Phosphofructokinase deficiency

The disease Tarui (German Tarui 's disease), glycogen storage disease type VII, also Tarui glycogenosis or Phosphofruktokinasemangel ( PFKM ), named after Seiichiro Tarui ( Japanese physician and professor of internal medicine), is an autosomal recessive inherited metabolic disease with a defect in the enzyme phosphofructokinase, more precisely the Isoenzymform of the muscle ( PFK -M). Due to the failure of the synthesis of fructose-1 ,6- bisphosphate (see glycolysis ), there is load-dependent muscle weakness with muscle aches and hemolytic anemia. Responsible mutations in PFKM gene on chromosome 12, locus 12q13.3.

Clinical examination and follow

The disease manifests in early childhood. Clinically, patients are striking with a partly significant exercise intolerance, often.

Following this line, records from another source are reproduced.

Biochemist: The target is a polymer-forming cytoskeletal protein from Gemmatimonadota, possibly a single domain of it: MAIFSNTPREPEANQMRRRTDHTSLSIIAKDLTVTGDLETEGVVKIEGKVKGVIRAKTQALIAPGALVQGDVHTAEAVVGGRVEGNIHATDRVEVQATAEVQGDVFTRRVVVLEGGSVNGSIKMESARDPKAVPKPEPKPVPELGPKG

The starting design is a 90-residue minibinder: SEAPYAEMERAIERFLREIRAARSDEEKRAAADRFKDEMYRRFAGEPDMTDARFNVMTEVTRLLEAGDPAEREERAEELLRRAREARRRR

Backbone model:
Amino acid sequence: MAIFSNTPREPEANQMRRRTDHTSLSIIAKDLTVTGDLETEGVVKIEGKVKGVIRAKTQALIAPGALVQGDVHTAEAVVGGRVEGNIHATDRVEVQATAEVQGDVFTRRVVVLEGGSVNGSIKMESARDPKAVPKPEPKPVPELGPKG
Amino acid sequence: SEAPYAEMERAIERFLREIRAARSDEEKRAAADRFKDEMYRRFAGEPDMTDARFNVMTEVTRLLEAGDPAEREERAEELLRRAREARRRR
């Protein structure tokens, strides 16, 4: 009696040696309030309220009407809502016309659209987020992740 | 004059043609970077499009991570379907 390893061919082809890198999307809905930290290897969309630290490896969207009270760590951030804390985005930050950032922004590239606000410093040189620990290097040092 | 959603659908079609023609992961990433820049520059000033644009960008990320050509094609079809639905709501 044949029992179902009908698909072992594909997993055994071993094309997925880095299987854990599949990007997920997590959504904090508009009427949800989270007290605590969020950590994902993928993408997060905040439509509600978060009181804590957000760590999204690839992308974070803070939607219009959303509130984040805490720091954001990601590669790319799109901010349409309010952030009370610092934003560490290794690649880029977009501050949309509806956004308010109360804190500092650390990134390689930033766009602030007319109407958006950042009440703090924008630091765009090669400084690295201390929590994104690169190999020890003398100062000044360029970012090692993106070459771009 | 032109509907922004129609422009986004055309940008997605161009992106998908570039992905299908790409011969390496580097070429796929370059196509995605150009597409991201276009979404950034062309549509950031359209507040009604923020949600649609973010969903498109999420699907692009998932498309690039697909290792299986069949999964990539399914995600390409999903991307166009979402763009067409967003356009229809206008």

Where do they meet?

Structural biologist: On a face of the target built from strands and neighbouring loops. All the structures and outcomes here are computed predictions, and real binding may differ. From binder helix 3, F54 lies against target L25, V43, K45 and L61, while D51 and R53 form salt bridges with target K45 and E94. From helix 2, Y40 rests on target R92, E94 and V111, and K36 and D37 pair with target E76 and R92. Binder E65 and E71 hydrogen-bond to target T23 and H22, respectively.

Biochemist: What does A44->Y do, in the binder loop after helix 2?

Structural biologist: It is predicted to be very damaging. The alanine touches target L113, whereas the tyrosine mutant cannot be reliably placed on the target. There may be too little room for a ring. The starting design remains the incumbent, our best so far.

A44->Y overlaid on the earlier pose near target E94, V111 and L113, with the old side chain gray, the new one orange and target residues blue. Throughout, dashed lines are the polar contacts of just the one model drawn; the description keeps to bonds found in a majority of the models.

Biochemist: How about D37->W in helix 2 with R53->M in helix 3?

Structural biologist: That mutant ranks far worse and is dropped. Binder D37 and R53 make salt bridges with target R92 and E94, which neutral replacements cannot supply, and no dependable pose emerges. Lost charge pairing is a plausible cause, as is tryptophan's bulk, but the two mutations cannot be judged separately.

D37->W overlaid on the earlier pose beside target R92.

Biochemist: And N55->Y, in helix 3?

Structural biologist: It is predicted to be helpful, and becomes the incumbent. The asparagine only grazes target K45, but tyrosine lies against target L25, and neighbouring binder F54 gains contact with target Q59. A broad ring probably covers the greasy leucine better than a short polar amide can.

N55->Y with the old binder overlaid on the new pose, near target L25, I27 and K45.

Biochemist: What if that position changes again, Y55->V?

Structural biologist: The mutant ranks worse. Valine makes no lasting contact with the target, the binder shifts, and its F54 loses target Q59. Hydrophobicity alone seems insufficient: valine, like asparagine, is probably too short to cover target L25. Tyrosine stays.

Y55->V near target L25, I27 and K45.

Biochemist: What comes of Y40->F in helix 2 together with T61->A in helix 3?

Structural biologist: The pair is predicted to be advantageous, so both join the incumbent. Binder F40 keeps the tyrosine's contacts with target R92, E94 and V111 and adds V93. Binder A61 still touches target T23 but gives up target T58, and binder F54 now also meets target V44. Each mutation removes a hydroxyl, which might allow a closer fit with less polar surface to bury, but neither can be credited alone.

Associated with muscle pain, nausea and vomiting In parallel, shows a compensated hemolytic anemia with increased reticulocyte counts and hyperbilirubinemia. A hyperuricemia under load is also observed.

Diagnostics

The diagnosis extends to the detection of lack of enzyme activity in muscle and erythrocytes. In individual cases, a molecular genetic analysis clarity.

Therapy

The treatment is purely symptomatic. Patients should largely avoid physical exertion.